* What is required *
Skip the pictures. Repeat everything else in the records word for word.

* Provided data *
=-=-=-=-=

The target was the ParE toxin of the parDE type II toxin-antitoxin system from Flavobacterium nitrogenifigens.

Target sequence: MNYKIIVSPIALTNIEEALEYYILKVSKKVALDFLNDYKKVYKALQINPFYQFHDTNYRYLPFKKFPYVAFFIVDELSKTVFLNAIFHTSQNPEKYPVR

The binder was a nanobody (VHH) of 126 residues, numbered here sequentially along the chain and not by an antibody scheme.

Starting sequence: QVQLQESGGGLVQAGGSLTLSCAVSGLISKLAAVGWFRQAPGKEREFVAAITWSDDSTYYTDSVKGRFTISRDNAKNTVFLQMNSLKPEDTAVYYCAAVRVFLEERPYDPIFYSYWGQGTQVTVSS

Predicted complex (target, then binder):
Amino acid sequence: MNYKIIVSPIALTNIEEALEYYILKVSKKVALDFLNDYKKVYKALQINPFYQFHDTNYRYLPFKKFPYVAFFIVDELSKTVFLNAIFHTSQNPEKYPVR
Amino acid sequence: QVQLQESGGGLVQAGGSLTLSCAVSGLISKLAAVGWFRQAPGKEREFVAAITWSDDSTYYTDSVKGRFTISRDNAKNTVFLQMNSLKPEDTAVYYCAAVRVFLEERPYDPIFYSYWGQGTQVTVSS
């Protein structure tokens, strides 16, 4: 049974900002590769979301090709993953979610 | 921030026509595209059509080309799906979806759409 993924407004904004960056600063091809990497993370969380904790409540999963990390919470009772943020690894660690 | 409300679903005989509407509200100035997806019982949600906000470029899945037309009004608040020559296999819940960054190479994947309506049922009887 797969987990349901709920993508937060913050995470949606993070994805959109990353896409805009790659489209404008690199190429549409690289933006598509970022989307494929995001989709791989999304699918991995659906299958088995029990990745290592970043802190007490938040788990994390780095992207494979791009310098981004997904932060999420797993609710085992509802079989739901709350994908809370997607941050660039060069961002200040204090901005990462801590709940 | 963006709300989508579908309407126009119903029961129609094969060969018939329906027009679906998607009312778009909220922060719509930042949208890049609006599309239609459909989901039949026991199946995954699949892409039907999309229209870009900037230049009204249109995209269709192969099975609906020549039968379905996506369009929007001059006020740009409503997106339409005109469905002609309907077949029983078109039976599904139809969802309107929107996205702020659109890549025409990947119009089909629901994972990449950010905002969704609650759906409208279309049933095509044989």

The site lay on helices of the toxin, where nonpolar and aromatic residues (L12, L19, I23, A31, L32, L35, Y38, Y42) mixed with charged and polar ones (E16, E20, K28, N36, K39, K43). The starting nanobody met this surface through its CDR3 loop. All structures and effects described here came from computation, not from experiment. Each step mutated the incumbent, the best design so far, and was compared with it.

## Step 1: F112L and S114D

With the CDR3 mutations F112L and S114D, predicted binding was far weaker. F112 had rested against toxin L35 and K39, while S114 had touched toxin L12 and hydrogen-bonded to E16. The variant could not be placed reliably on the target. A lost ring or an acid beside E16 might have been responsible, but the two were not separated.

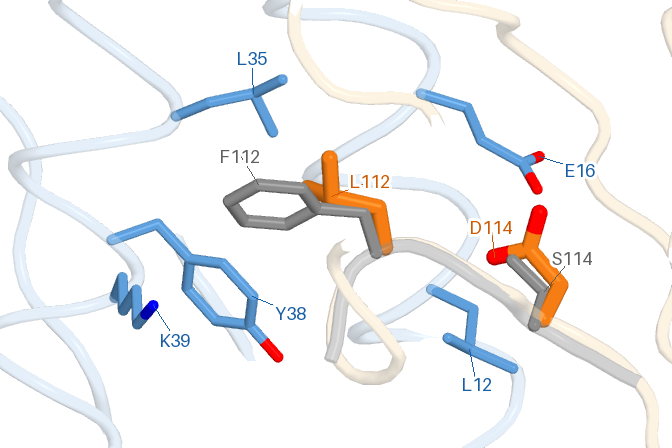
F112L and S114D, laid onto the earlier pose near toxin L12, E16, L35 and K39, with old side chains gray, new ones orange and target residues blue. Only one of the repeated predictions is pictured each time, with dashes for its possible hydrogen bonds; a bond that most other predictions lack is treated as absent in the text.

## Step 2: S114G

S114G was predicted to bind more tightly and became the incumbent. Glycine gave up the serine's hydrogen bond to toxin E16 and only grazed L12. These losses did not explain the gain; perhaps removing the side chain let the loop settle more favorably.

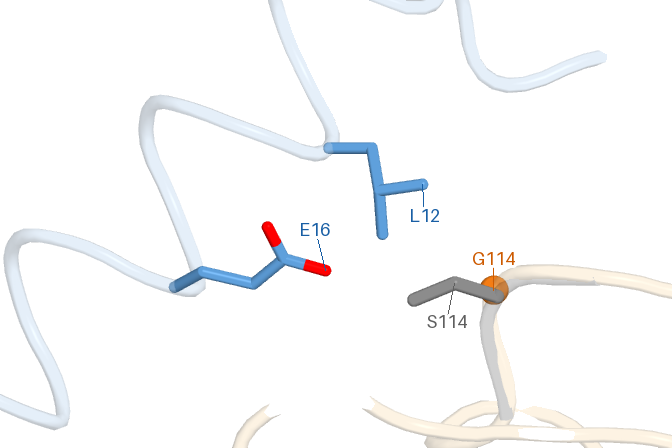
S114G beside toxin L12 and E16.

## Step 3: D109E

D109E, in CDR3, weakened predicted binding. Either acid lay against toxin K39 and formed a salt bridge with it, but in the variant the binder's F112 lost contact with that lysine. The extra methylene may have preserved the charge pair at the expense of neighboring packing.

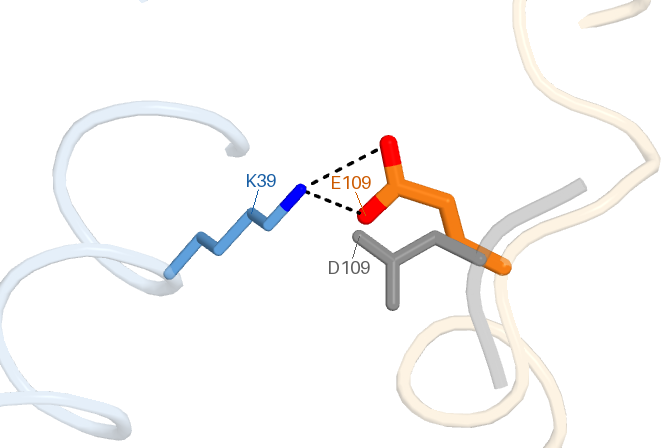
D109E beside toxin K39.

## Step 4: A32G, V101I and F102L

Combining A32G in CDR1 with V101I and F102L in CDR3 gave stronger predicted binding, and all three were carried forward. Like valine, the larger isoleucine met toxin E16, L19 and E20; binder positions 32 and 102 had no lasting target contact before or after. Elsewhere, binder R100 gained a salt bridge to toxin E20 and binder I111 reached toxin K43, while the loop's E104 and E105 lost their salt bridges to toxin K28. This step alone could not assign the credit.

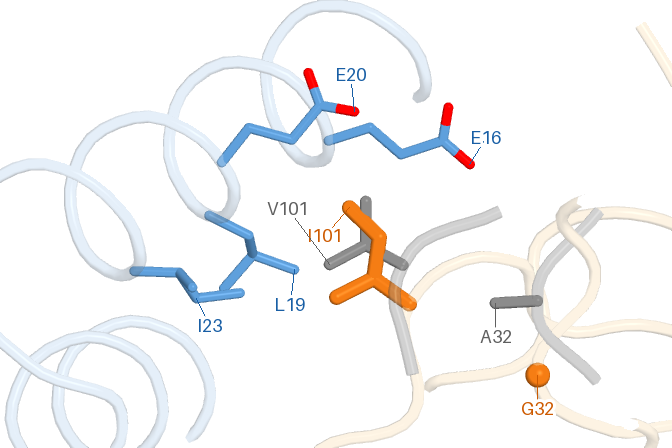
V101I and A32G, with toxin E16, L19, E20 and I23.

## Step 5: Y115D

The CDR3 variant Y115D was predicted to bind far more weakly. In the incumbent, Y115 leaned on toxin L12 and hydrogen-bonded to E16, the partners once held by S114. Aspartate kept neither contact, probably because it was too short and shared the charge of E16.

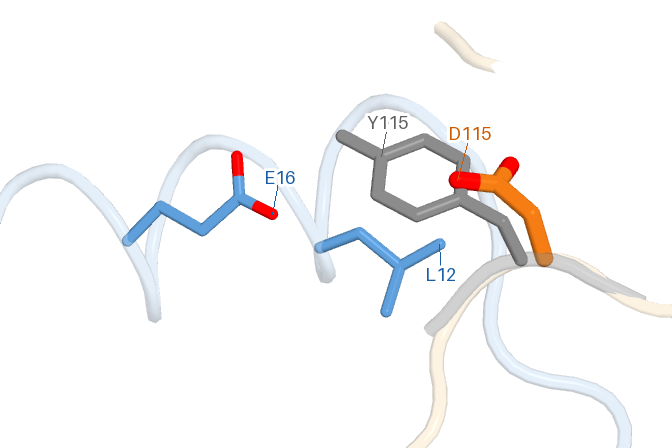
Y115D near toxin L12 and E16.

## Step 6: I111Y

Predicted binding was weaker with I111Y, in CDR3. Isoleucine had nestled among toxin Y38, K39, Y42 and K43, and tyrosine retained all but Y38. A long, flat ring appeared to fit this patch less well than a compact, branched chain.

=-=-=-=-=

* Answer box *
The target was the ParE toxin of the parDE type II toxin-antitoxin system from Flavobacterium nitrogenifigens.

Target sequence: MNYKIIVSPIALTNIEEALEYYILKVSKKVALDFLNDYKKVYKALQINPFYQFHDTNYRYLPFKKFPYVAFFIVDELSKTVFLNAIFHTSQNPEKYPVR

The binder was a nanobody (VHH) of 126 residues, numbered here sequentially along the chain and not by an antibody scheme.

Starting sequence: QVQLQESGGGLVQAGGSLTLSCAVSGLISKLAAVGWFRQAPGKEREFVAAITWSDDSTYYTDSVKGRFTISRDNAKNTVFLQMNSLKPEDTAVYYCAAVRVFLEERPYDPIFYSYWGQGTQVTVSS

Predicted complex (target, then binder):
Amino acid sequence: MNYKIIVSPIALTNIEEALEYYILKVSKKVALDFLNDYKKVYKALQINPFYQFHDTNYRYLPFKKFPYVAFFIVDELSKTVFLNAIFHTSQNPEKYPVR
Amino acid sequence: QVQLQESGGGLVQAGGSLTLSCAVSGLISKLAAVGWFRQAPGKEREFVAAITWSDDSTYYTDSVKGRFTISRDNAKNTVFLQMNSLKPEDTAVYYCAAVRVFLEERPYDPIFYSYWGQGTQVTVSS
């Protein structure tokens, strides 16, 4: 049974900002590769979301090709993953979610 | 921030026509595209059509080309799906979806759409 993924407004904004960056600063091809990497993370969380904790409540999963990390919470009772943020690894660690 | 409300679903005989509407509200100035997806019982949600906000470029899945037309009004608040020559296999819940960054190479994947309506049922009887 797969987990349901709920993508937060913050995470949606993070994805959109990353896409805009790659489209404008690199190429549409690289933006598509970022989307494929995001989709791989999304699918991995659906299958088995029990990745290592970043802190007490938040788990994390780095992207494979791009310098981004997904932060999420797993609710085992509802079989739901709350994908809370997607941050660039060069961002200040204090901005990462801590709940 | 963006709300989508579908309407126009119903029961129609094969060969018939329906027009679906998607009312778009909220922060719509930042949208890049609006599309239609459909989901039949026991199946995954699949892409039907999309229209870009900037230049009204249109995209269709192969099975609906020549039968379905996506369009929007001059006020740009409503997106339409005109469905002609309907077949029983078109039976599904139809969802309107929107996205702020659109890549025409990947119009089909629901994972990449950010905002969704609650759906409208279309049933095509044989």

The site lay on helices of the toxin, where nonpolar and aromatic residues (L12, L19, I23, A31, L32, L35, Y38, Y42) mixed with charged and polar ones (E16, E20, K28, N36, K39, K43). The starting nanobody met this surface through its CDR3 loop. All structures and effects described here came from computation, not from experiment. Each step mutated the incumbent, the best design so far, and was compared with it.

## Step 1: F112L and S114D

With the CDR3 mutations F112L and S114D, predicted binding was far weaker. F112 had rested against toxin L35 and K39, while S114 had touched toxin L12 and hydrogen-bonded to E16. The variant could not be placed reliably on the target. A lost ring or an acid beside E16 might have been responsible, but the two were not separated.

F112L and S114D, laid onto the earlier pose near toxin L12, E16, L35 and K39, with old side chains gray, new ones orange and target residues blue. Only one of the repeated predictions is pictured each time, with dashes for its possible hydrogen bonds; a bond that most other predictions lack is treated as absent in the text.

## Step 2: S114G

S114G was predicted to bind more tightly and became the incumbent. Glycine gave up the serine's hydrogen bond to toxin E16 and only grazed L12. These losses did not explain the gain; perhaps removing the side chain let the loop settle more favorably.

S114G beside toxin L12 and E16.

## Step 3: D109E

D109E, in CDR3, weakened predicted binding. Either acid lay against toxin K39 and formed a salt bridge with it, but in the variant the binder's F112 lost contact with that lysine. The extra methylene may have preserved the charge pair at the expense of neighboring packing.

D109E beside toxin K39.

## Step 4: A32G, V101I and F102L

Combining A32G in CDR1 with V101I and F102L in CDR3 gave stronger predicted binding, and all three were carried forward. Like valine, the larger isoleucine met toxin E16, L19 and E20; binder positions 32 and 102 had no lasting target contact before or after. Elsewhere, binder R100 gained a salt bridge to toxin E20 and binder I111 reached toxin K43, while the loop's E104 and E105 lost their salt bridges to toxin K28. This step alone could not assign the credit.

V101I and A32G, with toxin E16, L19, E20 and I23.

## Step 5: Y115D

The CDR3 variant Y115D was predicted to bind far more weakly. In the incumbent, Y115 leaned on toxin L12 and hydrogen-bonded to E16, the partners once held by S114. Aspartate kept neither contact, probably because it was too short and shared the charge of E16.

Y115D near toxin L12 and E16.

## Step 6: I111Y

Predicted binding was weaker with I111Y, in CDR3. Isoleucine had nestled among toxin Y38, K39, Y42 and K43, and tyrosine retained all but Y38. A long, flat ring appeared to fit this patch less well than a compact, branched chain.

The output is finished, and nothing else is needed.